Construction on a school was completed two years later and the Albert I School was opened on 15 October 1934, with 19 children of the Belgian colonists boarding there and following the national curriculum of Belgium, with a separate class for native children. The Sisters' continued requests for more land for the school campus requested in an 18 hectare campus by 1959. At that point, due to the rapid political changes taking place from Belgium's sudden ending of its colonial rule, the Sisters transferred the school to the control of the school to the new Archdiocese of Bukavu. It was renamed the Lycée Wima.
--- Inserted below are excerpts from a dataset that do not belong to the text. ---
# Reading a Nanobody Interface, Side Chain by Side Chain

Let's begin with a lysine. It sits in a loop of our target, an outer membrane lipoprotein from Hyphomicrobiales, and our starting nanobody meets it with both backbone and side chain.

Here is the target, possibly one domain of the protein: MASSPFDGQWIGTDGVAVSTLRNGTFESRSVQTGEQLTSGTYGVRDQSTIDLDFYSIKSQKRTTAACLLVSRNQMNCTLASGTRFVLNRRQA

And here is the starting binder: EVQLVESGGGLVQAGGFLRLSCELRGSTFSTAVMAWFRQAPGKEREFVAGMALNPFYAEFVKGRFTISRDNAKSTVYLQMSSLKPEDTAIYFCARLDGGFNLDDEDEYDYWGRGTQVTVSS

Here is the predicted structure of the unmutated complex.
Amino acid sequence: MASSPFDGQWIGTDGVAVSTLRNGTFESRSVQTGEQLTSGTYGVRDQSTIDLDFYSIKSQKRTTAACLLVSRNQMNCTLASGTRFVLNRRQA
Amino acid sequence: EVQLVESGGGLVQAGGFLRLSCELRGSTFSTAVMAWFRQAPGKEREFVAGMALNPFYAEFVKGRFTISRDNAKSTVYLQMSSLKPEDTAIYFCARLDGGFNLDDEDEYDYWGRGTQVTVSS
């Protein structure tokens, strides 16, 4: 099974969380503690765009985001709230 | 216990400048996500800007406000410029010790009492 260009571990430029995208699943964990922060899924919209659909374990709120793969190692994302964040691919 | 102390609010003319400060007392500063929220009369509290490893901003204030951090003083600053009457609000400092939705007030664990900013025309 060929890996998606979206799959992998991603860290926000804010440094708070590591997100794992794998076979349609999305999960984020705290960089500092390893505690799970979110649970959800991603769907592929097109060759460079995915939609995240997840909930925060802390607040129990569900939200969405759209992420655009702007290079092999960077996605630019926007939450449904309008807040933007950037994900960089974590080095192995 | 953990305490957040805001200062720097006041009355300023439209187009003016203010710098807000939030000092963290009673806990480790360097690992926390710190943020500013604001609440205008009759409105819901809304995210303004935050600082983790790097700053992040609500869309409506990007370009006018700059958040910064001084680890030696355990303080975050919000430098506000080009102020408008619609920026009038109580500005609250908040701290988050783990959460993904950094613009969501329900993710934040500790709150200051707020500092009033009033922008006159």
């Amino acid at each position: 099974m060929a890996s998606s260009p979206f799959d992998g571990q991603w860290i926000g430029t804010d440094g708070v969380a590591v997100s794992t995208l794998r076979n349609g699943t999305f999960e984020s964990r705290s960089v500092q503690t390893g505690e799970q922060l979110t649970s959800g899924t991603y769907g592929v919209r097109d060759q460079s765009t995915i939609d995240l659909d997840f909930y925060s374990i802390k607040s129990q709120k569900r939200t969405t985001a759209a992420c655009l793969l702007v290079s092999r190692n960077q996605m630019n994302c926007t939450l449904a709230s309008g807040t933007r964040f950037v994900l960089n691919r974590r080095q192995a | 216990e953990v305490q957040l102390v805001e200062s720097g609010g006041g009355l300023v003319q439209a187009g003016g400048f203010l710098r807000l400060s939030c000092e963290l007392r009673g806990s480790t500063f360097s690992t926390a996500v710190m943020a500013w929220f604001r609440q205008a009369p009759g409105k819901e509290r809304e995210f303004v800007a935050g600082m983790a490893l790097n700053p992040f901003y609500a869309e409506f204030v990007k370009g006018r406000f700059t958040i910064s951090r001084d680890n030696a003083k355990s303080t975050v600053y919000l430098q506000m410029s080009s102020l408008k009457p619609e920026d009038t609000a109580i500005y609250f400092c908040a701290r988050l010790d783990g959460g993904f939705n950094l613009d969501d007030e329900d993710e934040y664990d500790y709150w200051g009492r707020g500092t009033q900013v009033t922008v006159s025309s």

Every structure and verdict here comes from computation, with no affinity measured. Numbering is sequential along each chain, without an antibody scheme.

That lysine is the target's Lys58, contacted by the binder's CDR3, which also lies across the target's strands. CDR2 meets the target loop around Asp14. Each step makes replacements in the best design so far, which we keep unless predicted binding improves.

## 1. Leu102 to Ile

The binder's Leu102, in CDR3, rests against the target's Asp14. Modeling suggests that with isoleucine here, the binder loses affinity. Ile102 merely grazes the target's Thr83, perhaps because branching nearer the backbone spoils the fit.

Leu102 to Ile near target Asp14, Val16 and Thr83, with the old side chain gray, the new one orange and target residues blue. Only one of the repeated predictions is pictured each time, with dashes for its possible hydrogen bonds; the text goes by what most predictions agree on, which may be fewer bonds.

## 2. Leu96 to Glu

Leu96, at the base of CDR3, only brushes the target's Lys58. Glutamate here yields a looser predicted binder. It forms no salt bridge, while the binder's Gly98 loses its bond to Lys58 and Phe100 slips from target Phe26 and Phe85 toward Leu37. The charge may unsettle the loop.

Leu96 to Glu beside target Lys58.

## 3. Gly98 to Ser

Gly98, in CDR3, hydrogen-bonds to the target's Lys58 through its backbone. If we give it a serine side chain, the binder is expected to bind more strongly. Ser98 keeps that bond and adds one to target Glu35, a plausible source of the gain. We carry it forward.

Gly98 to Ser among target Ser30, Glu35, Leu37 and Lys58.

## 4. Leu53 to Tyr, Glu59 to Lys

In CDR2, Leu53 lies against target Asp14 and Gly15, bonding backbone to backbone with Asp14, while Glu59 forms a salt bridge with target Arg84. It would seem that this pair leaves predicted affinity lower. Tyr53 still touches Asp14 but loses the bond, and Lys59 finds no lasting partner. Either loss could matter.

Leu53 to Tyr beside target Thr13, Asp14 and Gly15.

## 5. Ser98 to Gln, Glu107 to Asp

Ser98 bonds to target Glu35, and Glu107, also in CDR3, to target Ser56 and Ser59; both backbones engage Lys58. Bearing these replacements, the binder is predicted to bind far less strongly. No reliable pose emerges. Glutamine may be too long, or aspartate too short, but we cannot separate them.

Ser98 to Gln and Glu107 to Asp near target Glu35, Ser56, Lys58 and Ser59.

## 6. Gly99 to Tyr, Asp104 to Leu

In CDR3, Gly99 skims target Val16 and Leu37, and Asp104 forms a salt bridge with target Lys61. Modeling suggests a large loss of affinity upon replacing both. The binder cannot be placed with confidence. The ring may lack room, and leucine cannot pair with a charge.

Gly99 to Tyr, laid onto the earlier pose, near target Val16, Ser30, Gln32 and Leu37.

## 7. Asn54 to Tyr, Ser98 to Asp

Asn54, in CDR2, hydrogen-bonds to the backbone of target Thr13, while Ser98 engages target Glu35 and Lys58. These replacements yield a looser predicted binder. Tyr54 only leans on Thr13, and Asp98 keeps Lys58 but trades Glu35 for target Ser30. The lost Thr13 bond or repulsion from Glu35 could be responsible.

At that point, the local community of the Sisters of the Holy Family numbered about a dozen. With the departure of the European faculty and student body, the student body became composed overwhelmingly of natives. Over the next decade, the Sisters faced a number of challenges, having to flee on two separate occasions, returning to find the school sacked by militants. By 1971, the school's future became more settled and the school had some 400 students.

==Current status==
At present, the members of the Institute of the Holy Family operates schools in Belgium, Cameroon, the Democratic Republic of Congo, Guatemala, Honduras and Rwanda. The Lay Association of the Holy Family allows lay people, both men and women, to share in the work of the institute.